- Opening Delimiter -
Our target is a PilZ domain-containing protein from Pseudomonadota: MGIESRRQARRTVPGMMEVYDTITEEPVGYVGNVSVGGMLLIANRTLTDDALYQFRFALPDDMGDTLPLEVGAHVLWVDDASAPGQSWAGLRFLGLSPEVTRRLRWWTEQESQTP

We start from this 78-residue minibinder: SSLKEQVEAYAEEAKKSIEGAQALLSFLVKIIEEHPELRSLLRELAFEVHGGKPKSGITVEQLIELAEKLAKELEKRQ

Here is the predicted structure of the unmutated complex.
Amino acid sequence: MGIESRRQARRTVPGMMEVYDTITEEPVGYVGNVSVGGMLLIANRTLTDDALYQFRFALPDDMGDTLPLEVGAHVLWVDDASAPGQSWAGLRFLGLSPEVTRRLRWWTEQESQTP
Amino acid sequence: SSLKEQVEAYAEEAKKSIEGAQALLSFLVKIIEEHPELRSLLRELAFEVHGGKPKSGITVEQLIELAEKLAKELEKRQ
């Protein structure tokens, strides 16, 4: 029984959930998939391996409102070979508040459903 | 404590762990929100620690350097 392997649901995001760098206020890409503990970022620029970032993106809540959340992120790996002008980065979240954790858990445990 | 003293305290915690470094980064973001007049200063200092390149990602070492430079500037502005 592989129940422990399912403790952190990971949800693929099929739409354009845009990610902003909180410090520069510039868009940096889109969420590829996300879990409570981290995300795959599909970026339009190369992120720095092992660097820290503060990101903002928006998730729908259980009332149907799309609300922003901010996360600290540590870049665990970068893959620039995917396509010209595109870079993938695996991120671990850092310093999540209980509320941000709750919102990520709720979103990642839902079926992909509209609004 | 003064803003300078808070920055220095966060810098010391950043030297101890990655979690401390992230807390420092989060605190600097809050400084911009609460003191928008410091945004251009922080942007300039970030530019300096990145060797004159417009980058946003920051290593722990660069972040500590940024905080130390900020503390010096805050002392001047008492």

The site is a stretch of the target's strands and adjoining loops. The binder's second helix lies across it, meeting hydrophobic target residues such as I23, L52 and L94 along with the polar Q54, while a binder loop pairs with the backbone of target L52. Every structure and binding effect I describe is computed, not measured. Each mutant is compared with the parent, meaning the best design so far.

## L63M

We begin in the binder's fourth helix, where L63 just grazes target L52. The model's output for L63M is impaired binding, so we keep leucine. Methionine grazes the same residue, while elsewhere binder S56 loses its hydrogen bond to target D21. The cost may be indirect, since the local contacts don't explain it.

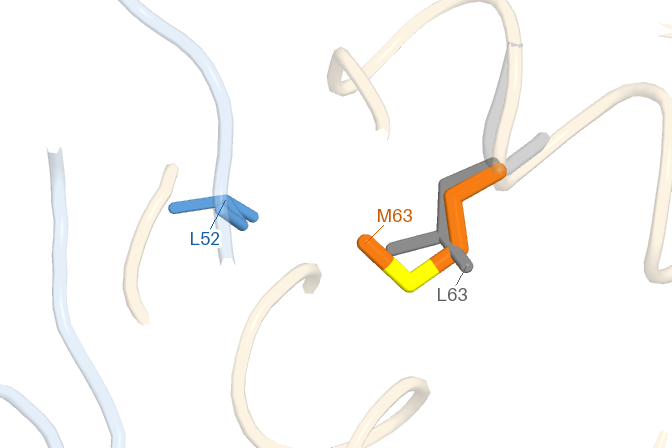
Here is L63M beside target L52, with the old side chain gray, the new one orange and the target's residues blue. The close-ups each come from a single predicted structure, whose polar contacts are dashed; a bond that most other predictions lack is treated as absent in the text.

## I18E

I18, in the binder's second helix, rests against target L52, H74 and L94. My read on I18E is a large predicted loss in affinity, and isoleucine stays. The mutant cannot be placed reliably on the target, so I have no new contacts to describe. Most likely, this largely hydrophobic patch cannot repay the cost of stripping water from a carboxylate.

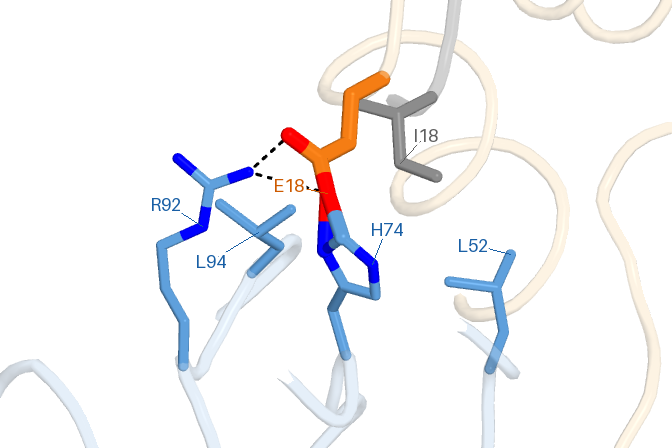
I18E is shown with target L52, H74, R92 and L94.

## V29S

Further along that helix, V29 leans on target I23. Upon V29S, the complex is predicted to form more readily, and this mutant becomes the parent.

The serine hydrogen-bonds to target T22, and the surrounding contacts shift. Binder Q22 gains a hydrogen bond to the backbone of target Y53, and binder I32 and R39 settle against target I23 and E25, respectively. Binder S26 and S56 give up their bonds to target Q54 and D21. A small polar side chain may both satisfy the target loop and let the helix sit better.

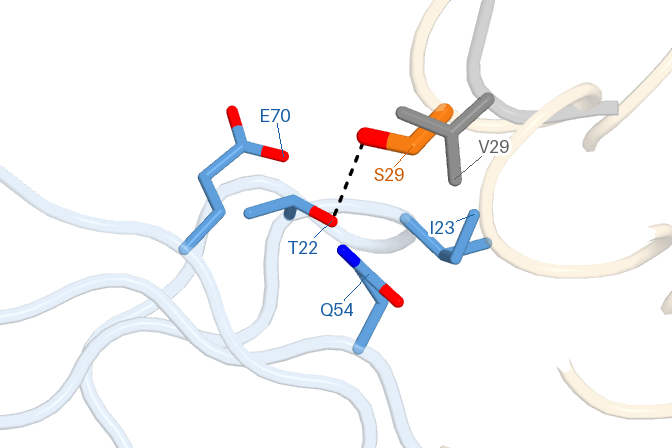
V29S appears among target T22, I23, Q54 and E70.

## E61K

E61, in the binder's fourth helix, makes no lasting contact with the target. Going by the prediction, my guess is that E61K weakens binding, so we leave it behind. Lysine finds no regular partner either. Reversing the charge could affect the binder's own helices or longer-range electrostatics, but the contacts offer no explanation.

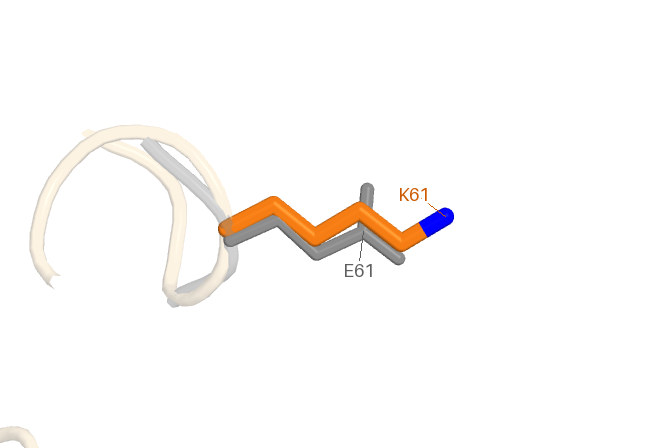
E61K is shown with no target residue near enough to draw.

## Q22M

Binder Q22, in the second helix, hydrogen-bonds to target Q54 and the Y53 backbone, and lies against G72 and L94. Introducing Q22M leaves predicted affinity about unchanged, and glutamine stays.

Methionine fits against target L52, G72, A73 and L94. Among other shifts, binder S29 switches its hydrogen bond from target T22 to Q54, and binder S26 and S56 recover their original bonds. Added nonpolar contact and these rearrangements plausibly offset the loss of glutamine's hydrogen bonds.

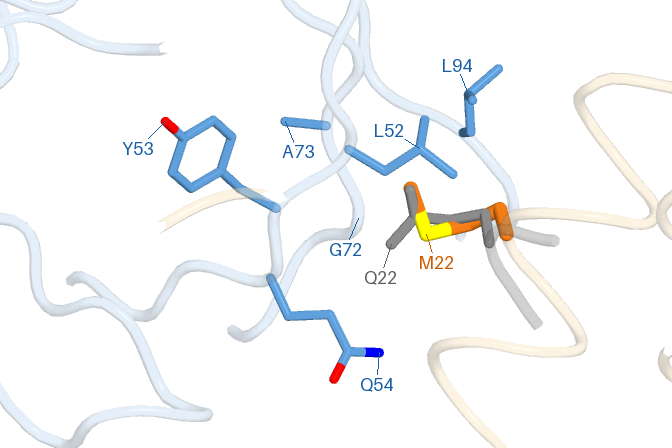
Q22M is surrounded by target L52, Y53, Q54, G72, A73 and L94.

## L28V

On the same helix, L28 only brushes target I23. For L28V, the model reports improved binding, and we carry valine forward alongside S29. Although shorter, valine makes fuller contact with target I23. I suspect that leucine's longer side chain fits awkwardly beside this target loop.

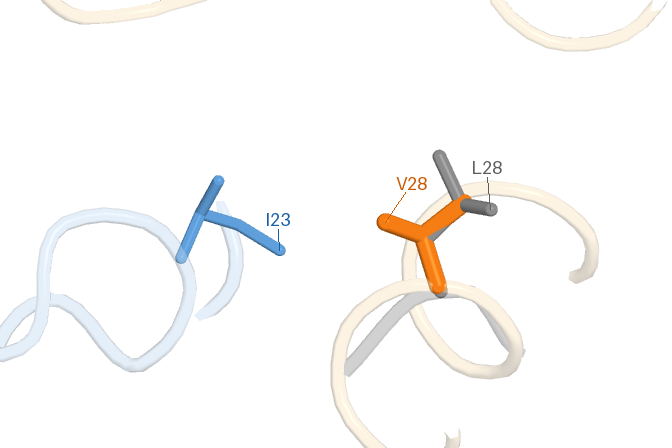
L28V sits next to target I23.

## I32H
- Closing Delimiter -
- WORK INSTRUCTION:
Would you copy every line of the entries in which "loss" appears?

- EXERCISE OUTPUT:
I18, in the binder's second helix, rests against target L52, H74 and L94. My read on I18E is a large predicted loss in affinity, and isoleucine stays. The mutant cannot be placed reliably on the target, so I have no new contacts to describe. Most likely, this largely hydrophobic patch cannot repay the cost of stripping water from a carboxylate.
Methionine fits against target L52, G72, A73 and L94. Among other shifts, binder S29 switches its hydrogen bond from target T22 to Q54, and binder S26 and S56 recover their original bonds. Added nonpolar contact and these rearrangements plausibly offset the loss of glutamine's hydrogen bonds.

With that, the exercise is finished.